In seiner Rede betonte er, dass das Beispiel Bosnien und Herzegowinas eine Lektion sei, die die internationale Gemeinschaft und die Vereinten Nationen niemals vergessen dürften. Obwohl Srebrenica zur „Schutzzone“ unter dem Schutz der UN erklärt worden war, wurde ein schrecklicher Völkermord begangen, bei dem über 8.000 bosniakische Männer und Jungen von serbischen paramilitärischen Formationen brutal ermordet wurden, was vom Strafgerichtshof für das ehemalige Jugoslawien (ICTY) und dem Internationalen Gerichtshof als Völkermord eingestuft wurde. Die Stärkung des Multilateralismus für internationalen Frieden und Sicherheit sind für Bosnien und Herzegowina keine abstrakten Begriffe, sondern ein konkretes Beispiel für die Folgen, wenn das internationale multilaterale System versagt.
Minister Konaković forderte die Anwesenden auf, dass ihre Länder die Resolution der UN-Generalversammlung umsetzen, die im Mai dieses Jahres verabschiedet wurde und den 11. Juli als Internationalen Tag des Gedenkens und der Würdigung des Völkermords von Srebrenica 1995 festlegt.
Die Feier dieses Tages wäre nicht nur ein Gedenken, sondern würde sicherstellen, dass wir alle aus unserer Vergangenheit lernen.
Minister Konaković betonte, dass der Beitrag Bosnien und Herzegowinas zur Stärkung des Multilateralismus und seines Engagements für den Frieden auch durch die Aktivitäten und Initiativen während der Jahre 2010 und 2011 bewiesen wurde, als Bosnien und Herzegowina nichtständiges Mitglied des UN-Sicherheitsrates war, aber auch durch die Unterstützung und Teilnahme an den kollektiven Bemühungen anderer multilateraler Organisationen wie NATO, Europäische Union, OSZE, OIC und andere. Dies zeigt auch die Tatsache, dass Bosnien und Herzegowina das erste Land des Westbalkans ist, das den Aktionsplan des Programms „Frauen, Frieden und Sicherheit“ (Women, Peace and Security, WPS) verabschiedet hat, der durch die Resolution 1325 des Sicherheitsrates eingeführt wurde.

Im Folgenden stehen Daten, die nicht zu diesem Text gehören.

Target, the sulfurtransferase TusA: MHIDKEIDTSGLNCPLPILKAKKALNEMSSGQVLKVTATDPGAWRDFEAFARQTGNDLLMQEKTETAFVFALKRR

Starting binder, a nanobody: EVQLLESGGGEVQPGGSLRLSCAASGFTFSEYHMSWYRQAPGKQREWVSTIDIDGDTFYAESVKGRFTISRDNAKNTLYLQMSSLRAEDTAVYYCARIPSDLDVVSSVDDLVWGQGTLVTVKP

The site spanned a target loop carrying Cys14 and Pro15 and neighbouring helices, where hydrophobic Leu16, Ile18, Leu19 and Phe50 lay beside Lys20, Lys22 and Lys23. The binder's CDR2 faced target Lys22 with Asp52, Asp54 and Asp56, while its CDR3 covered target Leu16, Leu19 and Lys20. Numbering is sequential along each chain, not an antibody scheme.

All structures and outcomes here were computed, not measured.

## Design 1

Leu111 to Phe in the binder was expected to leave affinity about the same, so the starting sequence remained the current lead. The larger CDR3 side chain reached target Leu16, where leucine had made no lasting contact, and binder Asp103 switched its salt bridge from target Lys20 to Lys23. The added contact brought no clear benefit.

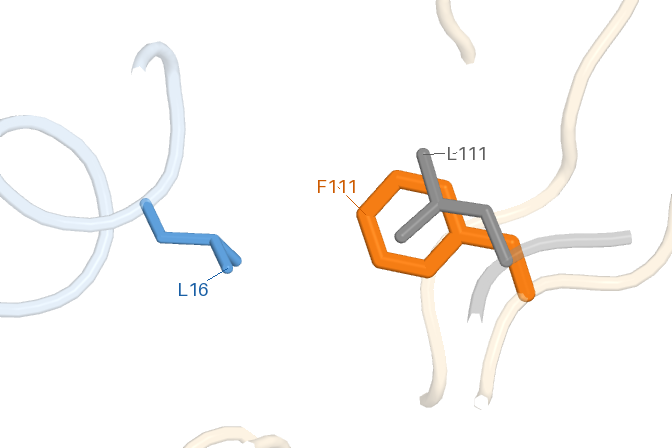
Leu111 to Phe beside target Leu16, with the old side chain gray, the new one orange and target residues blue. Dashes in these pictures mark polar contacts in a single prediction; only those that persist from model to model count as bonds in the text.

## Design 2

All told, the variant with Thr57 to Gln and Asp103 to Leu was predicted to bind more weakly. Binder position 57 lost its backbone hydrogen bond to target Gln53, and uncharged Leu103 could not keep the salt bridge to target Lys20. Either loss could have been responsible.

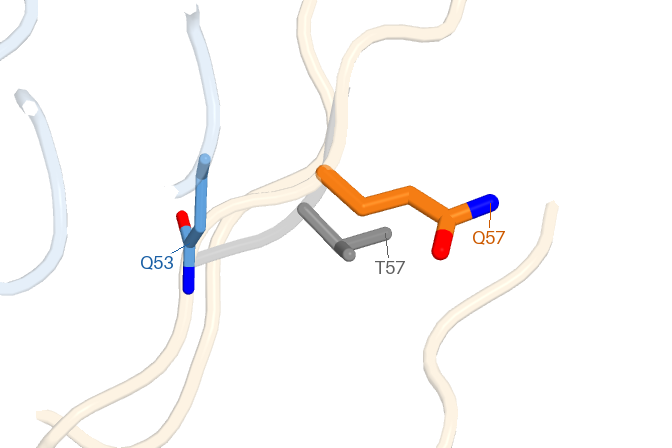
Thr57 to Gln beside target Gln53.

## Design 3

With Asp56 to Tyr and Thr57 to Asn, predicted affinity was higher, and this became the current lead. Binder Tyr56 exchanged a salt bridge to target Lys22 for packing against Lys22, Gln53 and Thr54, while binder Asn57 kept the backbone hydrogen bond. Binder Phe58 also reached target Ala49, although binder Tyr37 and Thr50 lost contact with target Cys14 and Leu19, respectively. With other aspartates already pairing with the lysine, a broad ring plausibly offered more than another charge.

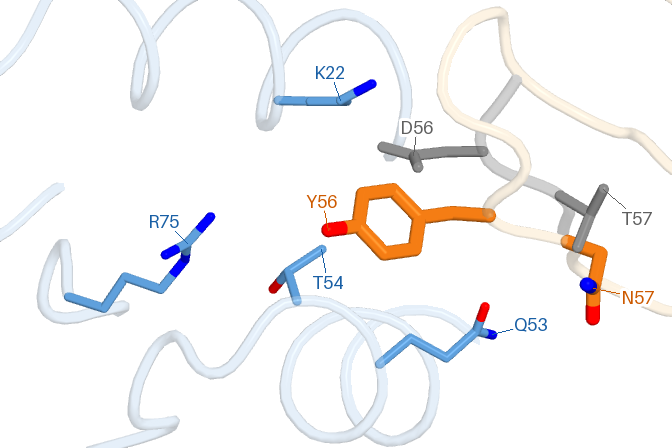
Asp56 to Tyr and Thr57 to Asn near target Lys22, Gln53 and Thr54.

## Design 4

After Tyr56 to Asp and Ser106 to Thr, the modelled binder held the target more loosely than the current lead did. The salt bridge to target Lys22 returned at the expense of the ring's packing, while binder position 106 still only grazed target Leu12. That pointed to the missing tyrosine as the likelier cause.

„Bosnien und Herzegowina ist bereit, mit Ihnen allen zusammenzuarbeiten, um sicherzustellen, dass die Lehren aus unserer Geschichte uns alle zu einer besseren Zukunft für die gesamte Menschheit führen“, schloss der Außenminister von Bosnien und Herzegowina, Elmedin Konaković, seine Ausführungen.